Persiapan tersebut dinilai lebih matang karena telah menjadi agenda rutin tahunan yang terus dievaluasi dari tahun ke tahun.
"Kalau berbicara persiapan, tentu berkaitan dengan fasilitas hotel dan restoran. Ini sudah menjadi tradisi tahunan, sehingga setiap tahun kami terus memperbaiki diri. Insyaallah pelayanan ke depan akan lebih maksimal, siap someah ka semah, dan siap menerima tamu dengan sebaik-baiknya," ujar Ato.

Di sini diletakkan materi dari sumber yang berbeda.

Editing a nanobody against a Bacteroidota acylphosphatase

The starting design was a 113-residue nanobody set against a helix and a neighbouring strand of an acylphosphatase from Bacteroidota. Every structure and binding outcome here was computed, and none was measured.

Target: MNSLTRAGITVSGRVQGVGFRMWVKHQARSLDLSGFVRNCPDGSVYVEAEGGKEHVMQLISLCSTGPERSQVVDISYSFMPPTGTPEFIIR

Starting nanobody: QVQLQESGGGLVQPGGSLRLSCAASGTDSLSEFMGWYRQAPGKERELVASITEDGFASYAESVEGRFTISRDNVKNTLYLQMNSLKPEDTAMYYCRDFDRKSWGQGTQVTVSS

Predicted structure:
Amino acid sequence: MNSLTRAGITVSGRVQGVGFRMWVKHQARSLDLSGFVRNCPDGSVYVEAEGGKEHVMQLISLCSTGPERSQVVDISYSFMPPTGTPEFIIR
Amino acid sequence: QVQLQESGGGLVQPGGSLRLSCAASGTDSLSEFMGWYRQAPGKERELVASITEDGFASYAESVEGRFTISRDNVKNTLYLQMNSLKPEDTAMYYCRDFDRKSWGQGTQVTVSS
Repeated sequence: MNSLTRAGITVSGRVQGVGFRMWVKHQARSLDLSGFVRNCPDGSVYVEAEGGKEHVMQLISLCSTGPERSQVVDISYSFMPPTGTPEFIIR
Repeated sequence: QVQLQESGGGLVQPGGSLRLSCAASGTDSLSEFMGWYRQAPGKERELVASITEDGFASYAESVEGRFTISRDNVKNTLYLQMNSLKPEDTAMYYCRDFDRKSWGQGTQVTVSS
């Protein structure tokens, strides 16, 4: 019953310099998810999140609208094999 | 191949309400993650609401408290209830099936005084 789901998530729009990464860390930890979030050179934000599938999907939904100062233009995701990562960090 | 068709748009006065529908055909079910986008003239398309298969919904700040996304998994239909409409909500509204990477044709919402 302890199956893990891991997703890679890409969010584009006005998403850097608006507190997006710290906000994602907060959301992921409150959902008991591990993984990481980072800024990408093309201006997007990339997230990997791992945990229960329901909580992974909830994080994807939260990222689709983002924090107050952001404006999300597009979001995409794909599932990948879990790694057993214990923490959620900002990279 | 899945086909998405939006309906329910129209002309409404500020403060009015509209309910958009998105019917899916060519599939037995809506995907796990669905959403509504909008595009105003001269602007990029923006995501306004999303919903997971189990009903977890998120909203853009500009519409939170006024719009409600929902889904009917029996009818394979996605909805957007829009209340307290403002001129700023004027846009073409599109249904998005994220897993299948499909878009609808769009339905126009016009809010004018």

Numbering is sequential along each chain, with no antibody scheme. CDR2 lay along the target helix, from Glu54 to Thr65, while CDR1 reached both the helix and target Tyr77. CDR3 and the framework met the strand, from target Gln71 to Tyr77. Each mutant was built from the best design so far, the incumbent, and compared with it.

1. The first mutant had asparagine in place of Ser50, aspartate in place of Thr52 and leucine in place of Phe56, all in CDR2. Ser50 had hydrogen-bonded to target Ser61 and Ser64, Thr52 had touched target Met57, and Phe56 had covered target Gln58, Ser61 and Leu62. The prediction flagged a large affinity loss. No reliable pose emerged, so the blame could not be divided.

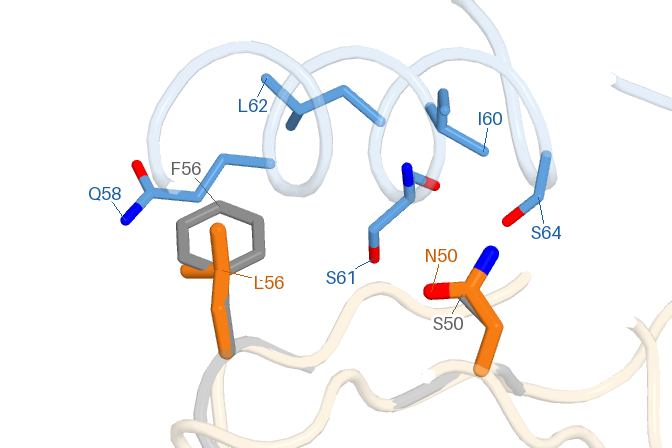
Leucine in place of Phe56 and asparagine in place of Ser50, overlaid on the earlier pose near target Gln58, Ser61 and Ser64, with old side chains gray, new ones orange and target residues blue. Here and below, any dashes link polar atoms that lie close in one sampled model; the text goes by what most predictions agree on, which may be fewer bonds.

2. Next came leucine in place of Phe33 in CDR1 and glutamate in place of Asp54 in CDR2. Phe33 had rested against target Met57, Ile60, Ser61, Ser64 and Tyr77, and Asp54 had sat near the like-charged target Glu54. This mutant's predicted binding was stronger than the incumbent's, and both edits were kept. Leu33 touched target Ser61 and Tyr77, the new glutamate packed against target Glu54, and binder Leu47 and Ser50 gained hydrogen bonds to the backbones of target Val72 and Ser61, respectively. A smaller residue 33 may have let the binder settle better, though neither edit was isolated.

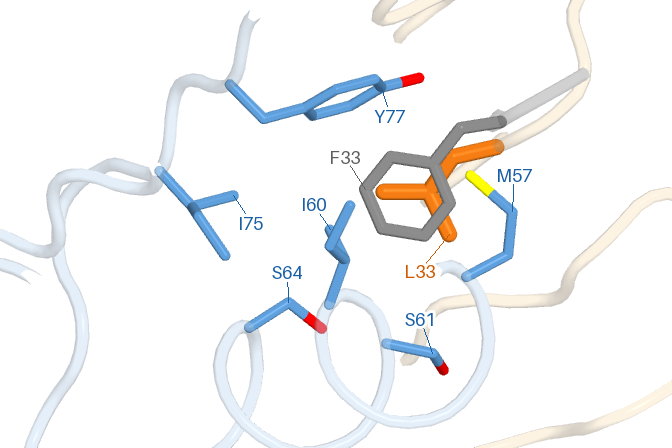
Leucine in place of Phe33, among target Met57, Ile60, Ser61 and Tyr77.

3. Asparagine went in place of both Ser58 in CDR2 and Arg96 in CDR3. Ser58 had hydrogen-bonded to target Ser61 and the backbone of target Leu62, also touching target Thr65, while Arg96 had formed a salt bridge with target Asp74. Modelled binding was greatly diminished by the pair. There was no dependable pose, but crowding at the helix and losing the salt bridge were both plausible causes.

Ia memastikan bahwa seluruh hotel dan restoran di Garut berkomitmen memberi kan pelayanan optimal tanpa kendala berarti selama masa libur Lebaran.
Ato menyebutkan, dengan jumlah hotel yang kini hampir mencapai 200 unit, mulai dari hotel melati hingga hotel berbintang, Garut dinilai memiliki kapasitas yang cukup besar untuk menampung wisatawan.
"Alhamdulillah, ke depan juga ada informasi akan bertambah hotel berbintang dan hotel terbaik di Garut. Ini menunjukkan bahwa Garut memiliki nilai jual dan potensi wisata yang semakin berkembang," ucapnya.
Meski begitu, Ato mengungkapkan, bahwa bertambahnya jumlah hotel juga akan memicu persaingan yang semakin ketat.